Unfortunately the politicians have now been talking about doing something to fix the supermarket sector for over a decade, but the supermarkets don’t really have anything to fear.
Where is the left?
On paper, this is the left’s issue, because historically they have existed as a check corporate power. The supermarket ripoff is the most overt expression of the cost-of-living crisis there is, and all supermarket customers surely suspect they are being fleeced. This is a ready-made campaign for any party claiming to stand for ordinary people against the big end of town.
But the political left doesn’t seem to be willing to touch this issue. Labour’s entire contribution to this week’s report was its spokesperson Arena Williams describing it as “frustrating reading”. That is a reaction, not a policy. There is no Labour plan to break up the duopoly, and no sign one is coming.
And Labour has no answer to the obvious questions. What is its position on structural separation? Does it back the abolition of the Grocery Commissioner, or lobbying reform — which McLauchlan’s investigation shows is inseparable from the grocery question? On none of it has the party said a word.
The Greens, also, who might be expected to own an issue blending inequality and corporate concentration, have said next to nothing.
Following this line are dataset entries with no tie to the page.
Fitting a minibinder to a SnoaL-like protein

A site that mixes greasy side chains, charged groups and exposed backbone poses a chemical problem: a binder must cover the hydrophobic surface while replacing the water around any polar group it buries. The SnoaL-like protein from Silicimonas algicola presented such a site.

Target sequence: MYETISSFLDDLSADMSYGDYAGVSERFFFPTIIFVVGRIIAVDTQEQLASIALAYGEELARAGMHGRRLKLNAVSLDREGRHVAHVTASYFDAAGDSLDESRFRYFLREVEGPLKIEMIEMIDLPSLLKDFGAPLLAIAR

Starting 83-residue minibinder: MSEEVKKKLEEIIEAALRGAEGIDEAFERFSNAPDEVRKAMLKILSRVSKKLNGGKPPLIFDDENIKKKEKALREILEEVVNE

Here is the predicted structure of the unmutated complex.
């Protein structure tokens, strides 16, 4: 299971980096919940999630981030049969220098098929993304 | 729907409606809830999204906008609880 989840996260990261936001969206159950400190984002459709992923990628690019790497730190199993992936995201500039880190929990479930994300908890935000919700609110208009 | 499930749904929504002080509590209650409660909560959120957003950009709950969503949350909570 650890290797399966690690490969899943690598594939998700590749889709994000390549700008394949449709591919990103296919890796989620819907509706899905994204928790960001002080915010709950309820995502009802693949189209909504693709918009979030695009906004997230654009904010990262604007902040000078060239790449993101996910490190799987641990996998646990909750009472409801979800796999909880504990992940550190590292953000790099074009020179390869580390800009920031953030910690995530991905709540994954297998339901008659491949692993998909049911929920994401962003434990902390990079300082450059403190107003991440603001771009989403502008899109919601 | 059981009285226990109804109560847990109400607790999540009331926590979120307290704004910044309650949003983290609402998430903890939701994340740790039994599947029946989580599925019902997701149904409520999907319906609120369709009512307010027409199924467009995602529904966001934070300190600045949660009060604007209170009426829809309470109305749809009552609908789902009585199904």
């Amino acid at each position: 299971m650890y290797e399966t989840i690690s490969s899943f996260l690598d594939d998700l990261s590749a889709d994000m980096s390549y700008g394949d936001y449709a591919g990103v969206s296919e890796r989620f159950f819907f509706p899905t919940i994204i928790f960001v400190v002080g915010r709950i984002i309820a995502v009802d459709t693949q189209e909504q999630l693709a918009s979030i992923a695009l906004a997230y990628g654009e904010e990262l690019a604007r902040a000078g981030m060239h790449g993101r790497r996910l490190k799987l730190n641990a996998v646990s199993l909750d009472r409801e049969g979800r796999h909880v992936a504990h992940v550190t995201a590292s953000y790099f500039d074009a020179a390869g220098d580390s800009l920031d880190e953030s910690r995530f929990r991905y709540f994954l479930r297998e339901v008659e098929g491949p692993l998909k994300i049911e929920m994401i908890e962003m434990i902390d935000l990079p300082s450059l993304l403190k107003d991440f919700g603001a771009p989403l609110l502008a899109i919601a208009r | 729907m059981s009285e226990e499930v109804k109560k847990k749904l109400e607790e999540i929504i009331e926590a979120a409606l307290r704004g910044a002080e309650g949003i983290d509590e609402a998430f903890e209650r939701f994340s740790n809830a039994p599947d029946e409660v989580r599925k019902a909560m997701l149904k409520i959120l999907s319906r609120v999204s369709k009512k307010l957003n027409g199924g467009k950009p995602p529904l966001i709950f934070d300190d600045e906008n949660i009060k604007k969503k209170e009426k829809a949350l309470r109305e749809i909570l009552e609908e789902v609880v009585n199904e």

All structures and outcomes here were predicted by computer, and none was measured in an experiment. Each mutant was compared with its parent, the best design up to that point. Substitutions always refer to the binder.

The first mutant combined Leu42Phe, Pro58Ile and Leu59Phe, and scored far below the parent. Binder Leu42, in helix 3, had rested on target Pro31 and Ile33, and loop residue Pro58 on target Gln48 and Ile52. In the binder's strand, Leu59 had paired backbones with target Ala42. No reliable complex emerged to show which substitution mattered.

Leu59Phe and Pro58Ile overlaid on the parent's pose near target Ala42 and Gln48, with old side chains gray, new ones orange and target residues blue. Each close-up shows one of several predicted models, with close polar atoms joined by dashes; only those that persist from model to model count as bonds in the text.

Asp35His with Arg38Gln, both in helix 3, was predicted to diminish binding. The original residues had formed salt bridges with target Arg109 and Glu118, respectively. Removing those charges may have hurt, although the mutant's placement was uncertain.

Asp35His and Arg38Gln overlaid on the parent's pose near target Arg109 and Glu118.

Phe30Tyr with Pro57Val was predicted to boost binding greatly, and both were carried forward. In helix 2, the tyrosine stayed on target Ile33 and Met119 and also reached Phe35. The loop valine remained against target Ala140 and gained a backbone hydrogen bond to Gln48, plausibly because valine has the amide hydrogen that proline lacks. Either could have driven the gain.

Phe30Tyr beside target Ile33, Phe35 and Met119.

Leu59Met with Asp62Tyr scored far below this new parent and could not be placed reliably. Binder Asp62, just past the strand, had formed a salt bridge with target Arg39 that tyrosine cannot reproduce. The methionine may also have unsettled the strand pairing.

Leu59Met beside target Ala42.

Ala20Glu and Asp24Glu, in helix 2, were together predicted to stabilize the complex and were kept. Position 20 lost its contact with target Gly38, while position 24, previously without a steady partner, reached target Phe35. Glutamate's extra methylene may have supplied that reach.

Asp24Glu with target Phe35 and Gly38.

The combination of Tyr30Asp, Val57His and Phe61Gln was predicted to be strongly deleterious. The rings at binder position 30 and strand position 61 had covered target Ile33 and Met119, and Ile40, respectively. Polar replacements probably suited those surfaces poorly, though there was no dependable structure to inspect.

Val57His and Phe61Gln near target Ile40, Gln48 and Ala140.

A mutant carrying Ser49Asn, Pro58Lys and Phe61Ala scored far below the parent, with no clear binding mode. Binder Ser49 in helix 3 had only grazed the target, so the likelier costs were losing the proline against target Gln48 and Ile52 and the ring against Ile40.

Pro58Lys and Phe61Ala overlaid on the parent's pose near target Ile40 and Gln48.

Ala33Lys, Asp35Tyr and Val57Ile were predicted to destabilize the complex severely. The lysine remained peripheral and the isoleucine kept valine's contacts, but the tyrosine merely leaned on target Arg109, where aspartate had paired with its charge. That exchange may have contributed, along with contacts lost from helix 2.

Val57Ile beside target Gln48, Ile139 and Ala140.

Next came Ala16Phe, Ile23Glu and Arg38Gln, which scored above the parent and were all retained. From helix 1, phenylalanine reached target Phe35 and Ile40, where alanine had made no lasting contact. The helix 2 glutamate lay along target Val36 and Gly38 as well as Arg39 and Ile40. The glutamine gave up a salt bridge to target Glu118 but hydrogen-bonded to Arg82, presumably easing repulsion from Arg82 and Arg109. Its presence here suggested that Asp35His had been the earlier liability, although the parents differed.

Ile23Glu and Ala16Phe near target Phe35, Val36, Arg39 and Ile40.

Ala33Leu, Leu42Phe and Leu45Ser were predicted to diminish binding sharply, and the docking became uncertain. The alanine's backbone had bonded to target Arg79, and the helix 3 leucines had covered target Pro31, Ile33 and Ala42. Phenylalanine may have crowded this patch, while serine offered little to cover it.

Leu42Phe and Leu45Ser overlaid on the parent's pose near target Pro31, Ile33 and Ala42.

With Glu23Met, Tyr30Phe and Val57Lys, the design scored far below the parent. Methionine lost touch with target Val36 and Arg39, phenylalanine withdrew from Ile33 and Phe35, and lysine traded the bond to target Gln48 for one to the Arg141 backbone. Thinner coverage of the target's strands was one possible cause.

Into that vacuum have stepped the populists. New Zealand First is campaigning on a breakup from the right. The Opportunity Party, polling at 6% according to the Roy Morgan poll this week, is harvesting the same frustration from the left.
As Heather du Plessis-Allan put it yesterday, both are now the “blow it up” parties for voters who find Labour never brave enough and the Greens too weird. The most redistributive issue of the decade, and the traditional parties of redistribution are nowhere to be found.
The party that cannot lead it
Why can’t Labour pick this up? The answer is structural rather than merely lazy.
Labour cannot credibly lead a campaign against the supermarket lobby because Labour is also captured by its relations with the actual supermarket lobbyists.
The revolving door here is well documented. In a Listener investigation last week, Danyl McLauchlan set it out, describing Woolworths’ head of government relations, Andrew Kirton, as “Labour Party royalty”.
Kirton’s career trajectory, as described by McLauchlan, is worth quoting in full: “He was a communications adviser to Helen Clark, later became general secretary of the party, then served as campaign manager for the 2017 election that brought the Ardern government to power. When Chris Hipkins took over as prime minister in 2023, he installed Kirton as his chief of staff – one of the most powerful unelected political positions in the country. Kirton’s wife Camilla Belich is Labour’s justice spokesperson. Just before running the PM’s office, Kirton was a lobbyist for Anacta, the Australian government relations firm engaged by Woolworths.”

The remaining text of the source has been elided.